Although federal law mandates sixty days of Medicaid coverage for pregnancy-related care after childbirth, many postpartum individuals, particularly those in states without Medicaid expansion, face a coverage gap once this initial period expires. Alabama’s recent extension begins to support maternal well-being, as the postpartum coverage period is critical for recovery, managing complications, infant care, and transitioning to primary care. As of November 2023, thirty-eight states have secured approval to extend Medicaid to a full year.
Although the coverage for postpartum care is a positive development for promoting maternal health equity, as closures continue, expanding coverage to the high proportion of Medicaid-eligible women in maternity care deserts is just one piece of the solution. Organizations such as Georgetown’s Center for Children and Families and the Alabama-based NGO Alabama Arise emphasize the urgent need to close the Medicaid coverage gap in Alabama for adults with low incomes to effectively address increasing rates of maternal mortality.
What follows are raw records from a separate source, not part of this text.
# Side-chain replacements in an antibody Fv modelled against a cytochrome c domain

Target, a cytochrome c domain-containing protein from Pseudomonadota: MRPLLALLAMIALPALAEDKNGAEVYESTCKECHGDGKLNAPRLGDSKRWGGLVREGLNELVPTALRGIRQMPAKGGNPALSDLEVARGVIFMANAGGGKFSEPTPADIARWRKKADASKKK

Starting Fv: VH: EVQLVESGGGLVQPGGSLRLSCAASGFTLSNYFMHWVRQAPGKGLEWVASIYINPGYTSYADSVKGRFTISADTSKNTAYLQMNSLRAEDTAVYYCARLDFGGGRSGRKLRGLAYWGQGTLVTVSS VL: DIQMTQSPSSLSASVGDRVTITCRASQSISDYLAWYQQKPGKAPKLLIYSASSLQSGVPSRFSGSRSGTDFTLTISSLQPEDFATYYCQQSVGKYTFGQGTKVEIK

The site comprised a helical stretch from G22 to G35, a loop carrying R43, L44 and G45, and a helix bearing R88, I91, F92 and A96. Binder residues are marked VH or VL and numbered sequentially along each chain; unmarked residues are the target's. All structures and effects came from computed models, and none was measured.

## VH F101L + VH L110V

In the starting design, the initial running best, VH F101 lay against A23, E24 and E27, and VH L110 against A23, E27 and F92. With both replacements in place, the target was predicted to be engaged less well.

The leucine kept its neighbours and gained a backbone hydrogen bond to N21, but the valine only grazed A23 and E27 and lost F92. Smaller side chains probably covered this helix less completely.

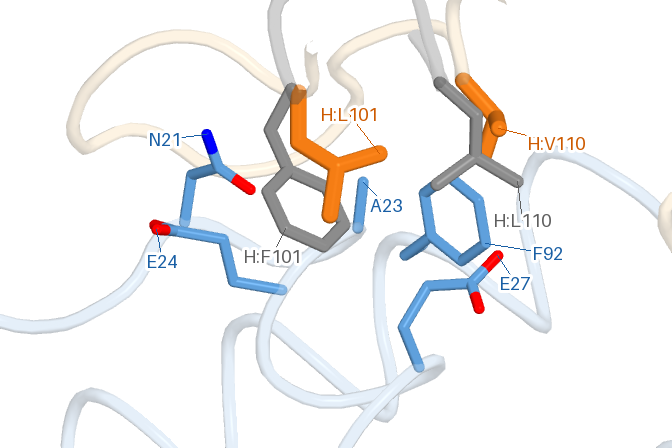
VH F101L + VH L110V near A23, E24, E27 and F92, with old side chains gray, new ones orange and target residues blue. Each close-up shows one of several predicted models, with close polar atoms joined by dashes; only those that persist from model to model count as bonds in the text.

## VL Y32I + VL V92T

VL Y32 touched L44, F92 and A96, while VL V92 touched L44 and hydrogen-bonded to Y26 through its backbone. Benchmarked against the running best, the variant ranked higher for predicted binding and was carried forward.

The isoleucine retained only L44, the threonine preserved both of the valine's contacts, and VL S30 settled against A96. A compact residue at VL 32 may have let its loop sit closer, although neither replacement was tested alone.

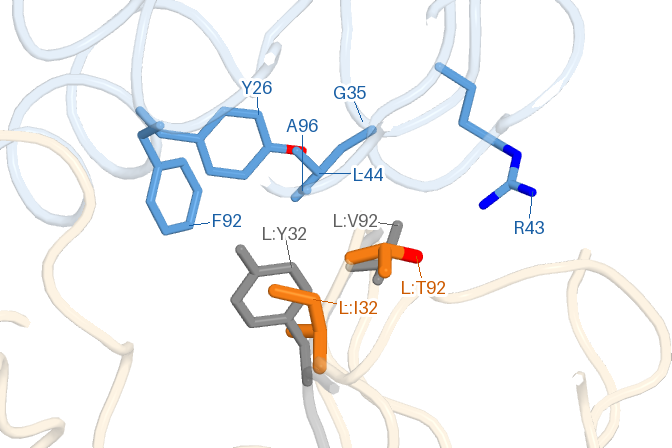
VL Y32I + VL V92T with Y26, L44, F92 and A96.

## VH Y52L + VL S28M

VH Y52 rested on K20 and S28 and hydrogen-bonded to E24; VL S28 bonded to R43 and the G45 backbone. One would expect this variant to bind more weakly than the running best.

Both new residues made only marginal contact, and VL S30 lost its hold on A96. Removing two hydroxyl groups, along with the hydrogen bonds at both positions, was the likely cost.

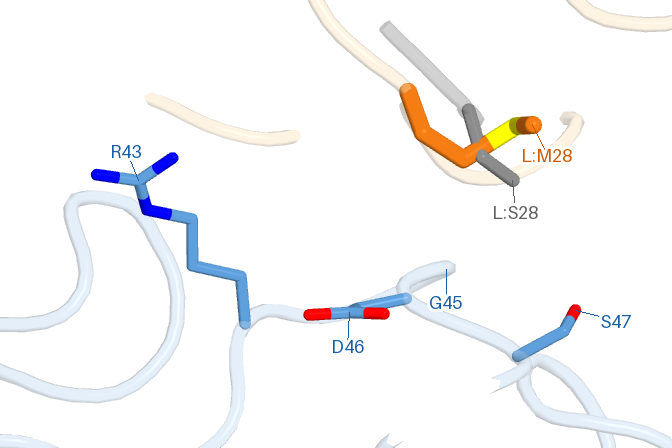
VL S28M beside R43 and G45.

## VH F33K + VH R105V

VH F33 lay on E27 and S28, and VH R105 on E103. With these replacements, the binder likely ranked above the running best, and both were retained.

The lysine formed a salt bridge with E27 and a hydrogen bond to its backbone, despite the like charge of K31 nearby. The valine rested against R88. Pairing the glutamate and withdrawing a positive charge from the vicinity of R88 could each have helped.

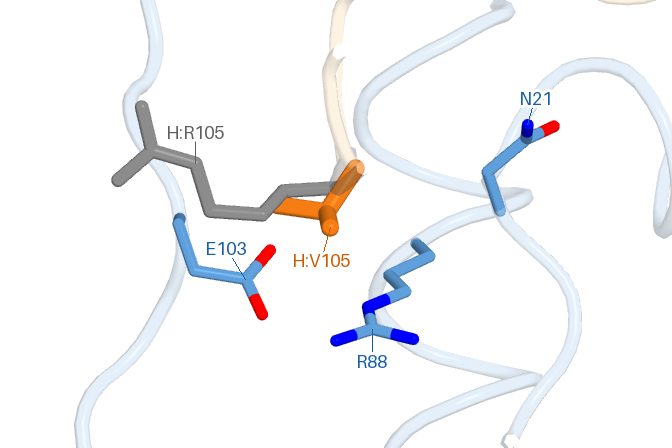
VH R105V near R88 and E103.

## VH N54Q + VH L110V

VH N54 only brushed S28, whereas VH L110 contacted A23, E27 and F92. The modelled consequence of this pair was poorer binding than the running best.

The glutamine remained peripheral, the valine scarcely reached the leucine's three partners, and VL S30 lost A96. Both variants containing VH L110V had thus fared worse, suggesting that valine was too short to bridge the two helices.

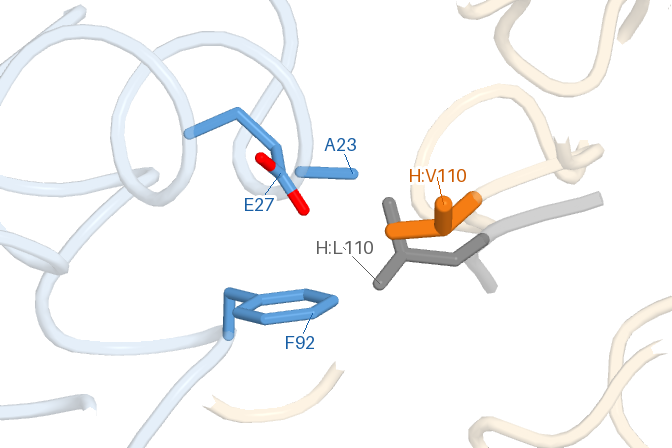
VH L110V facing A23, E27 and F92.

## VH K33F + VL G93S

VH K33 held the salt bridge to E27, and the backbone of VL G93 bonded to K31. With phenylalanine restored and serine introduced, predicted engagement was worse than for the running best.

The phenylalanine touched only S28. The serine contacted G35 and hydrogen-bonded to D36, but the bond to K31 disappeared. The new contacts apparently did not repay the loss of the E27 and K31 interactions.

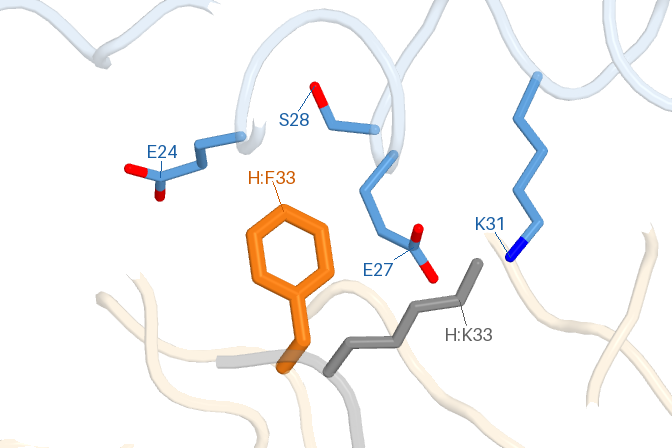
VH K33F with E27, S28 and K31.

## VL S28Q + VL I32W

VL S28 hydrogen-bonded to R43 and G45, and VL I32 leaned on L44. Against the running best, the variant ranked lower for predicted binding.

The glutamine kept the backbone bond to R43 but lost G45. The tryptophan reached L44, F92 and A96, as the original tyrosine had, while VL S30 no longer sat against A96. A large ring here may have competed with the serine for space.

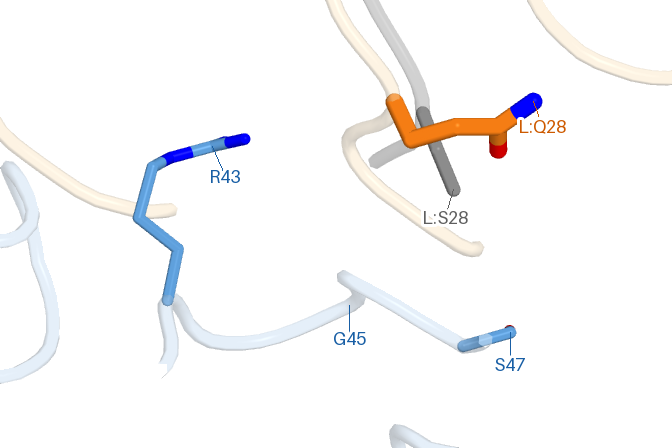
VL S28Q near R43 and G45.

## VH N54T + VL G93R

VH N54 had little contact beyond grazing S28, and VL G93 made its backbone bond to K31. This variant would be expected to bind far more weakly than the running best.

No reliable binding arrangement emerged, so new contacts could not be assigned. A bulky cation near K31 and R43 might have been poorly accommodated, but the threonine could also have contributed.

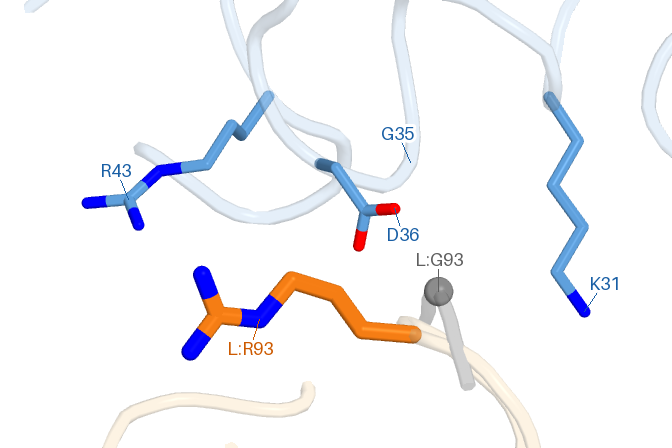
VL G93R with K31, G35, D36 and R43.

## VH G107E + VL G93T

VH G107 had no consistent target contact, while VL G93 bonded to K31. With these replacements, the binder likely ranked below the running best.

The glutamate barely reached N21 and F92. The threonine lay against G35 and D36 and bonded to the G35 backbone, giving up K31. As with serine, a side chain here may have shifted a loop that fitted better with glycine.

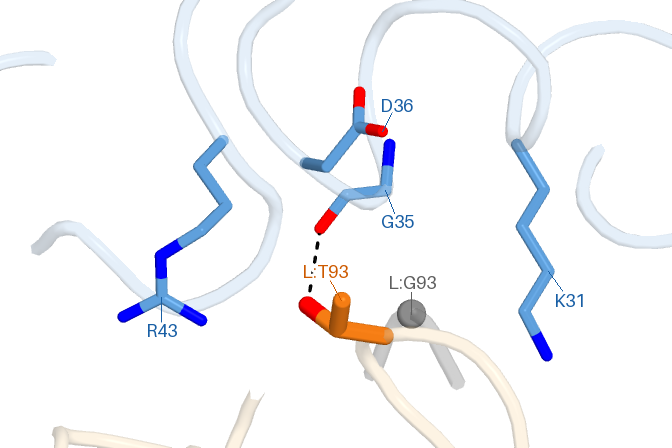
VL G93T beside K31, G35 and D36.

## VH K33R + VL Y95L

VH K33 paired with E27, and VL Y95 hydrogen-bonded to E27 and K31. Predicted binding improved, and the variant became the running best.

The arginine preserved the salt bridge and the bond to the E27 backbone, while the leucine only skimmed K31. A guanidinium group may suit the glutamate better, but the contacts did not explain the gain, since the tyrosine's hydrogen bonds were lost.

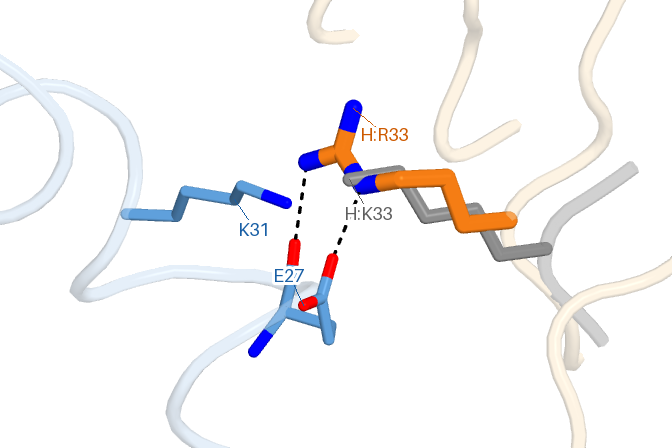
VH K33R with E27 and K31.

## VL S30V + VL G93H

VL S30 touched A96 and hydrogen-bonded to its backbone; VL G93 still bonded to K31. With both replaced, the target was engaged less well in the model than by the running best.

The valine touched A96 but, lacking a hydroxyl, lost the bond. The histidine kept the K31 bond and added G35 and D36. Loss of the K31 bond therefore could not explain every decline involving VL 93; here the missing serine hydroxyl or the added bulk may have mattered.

One in twelve birthing people lived in a maternity care desert and one in six Black babies were born in maternity care deserts
Alabama’s Medicaid eligibility criteria are relatively restrictive relative to other states. Estimates vary, but approximately three hundred thousand individuals would become eligible if the state were to accept federal funding for expanding Medicaid access under the Affordable Care Act. In states that have expanded Medicaid, the increase in health-care coverage among women of reproductive age has been significant. This expansion has improved their access to essential preconception and prenatal services, which are crucial for ensuring the safety and well-being of both mother and baby during pregnancy and childbirth. Conversely, in the twelve states that have decided not to expand Medicaid to include adults with incomes below 138 percent of the poverty line, including Alabama, the uninsured and maternal mortality rates among women of reproductive age are notably higher.
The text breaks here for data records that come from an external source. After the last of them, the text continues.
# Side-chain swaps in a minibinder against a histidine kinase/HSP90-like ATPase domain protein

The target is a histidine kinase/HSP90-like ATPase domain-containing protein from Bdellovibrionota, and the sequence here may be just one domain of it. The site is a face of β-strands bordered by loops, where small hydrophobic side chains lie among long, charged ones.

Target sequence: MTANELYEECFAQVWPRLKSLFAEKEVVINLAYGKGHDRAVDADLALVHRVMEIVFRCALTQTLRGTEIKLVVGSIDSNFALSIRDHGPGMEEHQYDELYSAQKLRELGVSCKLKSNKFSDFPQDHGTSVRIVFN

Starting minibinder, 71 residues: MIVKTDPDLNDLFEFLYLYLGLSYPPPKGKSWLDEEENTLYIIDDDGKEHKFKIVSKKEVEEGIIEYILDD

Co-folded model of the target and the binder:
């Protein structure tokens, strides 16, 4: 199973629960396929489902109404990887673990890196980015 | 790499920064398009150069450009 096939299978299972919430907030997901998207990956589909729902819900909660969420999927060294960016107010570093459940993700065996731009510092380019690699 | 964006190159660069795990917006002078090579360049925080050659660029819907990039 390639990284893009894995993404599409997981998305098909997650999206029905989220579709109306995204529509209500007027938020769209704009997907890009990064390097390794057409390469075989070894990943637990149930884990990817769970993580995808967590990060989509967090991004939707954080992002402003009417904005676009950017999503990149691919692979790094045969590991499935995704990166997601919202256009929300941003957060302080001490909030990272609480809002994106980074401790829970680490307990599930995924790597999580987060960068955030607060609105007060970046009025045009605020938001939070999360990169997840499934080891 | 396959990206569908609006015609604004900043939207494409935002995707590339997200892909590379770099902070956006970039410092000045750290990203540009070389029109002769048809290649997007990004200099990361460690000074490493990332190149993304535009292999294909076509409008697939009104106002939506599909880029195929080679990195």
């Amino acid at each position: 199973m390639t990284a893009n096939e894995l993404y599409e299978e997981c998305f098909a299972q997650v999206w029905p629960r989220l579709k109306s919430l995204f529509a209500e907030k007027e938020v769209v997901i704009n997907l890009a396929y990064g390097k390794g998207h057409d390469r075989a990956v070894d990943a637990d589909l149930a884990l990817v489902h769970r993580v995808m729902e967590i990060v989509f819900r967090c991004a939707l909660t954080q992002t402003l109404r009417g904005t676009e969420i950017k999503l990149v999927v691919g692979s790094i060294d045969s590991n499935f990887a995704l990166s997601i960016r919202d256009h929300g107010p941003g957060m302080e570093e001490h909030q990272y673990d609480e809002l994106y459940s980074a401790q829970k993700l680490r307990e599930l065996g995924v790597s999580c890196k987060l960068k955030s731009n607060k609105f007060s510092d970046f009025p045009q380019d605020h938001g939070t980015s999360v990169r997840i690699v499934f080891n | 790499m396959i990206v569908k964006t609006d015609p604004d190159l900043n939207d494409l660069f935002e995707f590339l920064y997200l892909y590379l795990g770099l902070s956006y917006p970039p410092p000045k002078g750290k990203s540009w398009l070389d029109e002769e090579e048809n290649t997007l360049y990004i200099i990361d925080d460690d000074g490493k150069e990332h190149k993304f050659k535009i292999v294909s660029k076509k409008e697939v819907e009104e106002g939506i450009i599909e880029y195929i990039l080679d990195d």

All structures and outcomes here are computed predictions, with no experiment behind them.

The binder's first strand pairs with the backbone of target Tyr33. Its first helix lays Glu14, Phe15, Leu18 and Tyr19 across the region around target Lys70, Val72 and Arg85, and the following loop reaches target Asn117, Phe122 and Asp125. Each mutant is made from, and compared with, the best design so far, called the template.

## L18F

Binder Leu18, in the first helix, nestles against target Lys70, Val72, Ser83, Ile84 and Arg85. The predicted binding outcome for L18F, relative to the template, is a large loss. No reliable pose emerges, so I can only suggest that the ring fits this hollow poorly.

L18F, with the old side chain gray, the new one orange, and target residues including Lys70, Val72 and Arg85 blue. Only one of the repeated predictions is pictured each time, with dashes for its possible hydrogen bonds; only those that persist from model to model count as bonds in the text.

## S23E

In addition to providing more low-income women with affordable access to prenatal care, expanding coverage could lead to increased reimbursement for hospitals from a broader pool of insured patients. With more patients covered for an extended period, hospitals would see more consistent funding, strengthening the financial stability of rural hospitals and potentially reducing the closure of obstetric units in the state.
The potential advantages of extending coverage, such as higher reimbursements and increased financial stability for hospitals, offer a glimpse of hope in addressing the maternal health-care crisis. However, despite continued advocacy by health-care providers, Medicaid expansion in Alabama faces persistent political challenges in passing.
As Alabama faces the closure of maternity units, a broader national issue comes into sharp focus. The United States, despite its significant health-care spending, continues to struggle with growing maternal mortality rates and the emergence of maternity care deserts. This trend calls for urgent attention and action to ensure that mothers across the nation receive the essential care they need during one of the most critical times of their lives, regardless of their racial, geographic, and insurance status.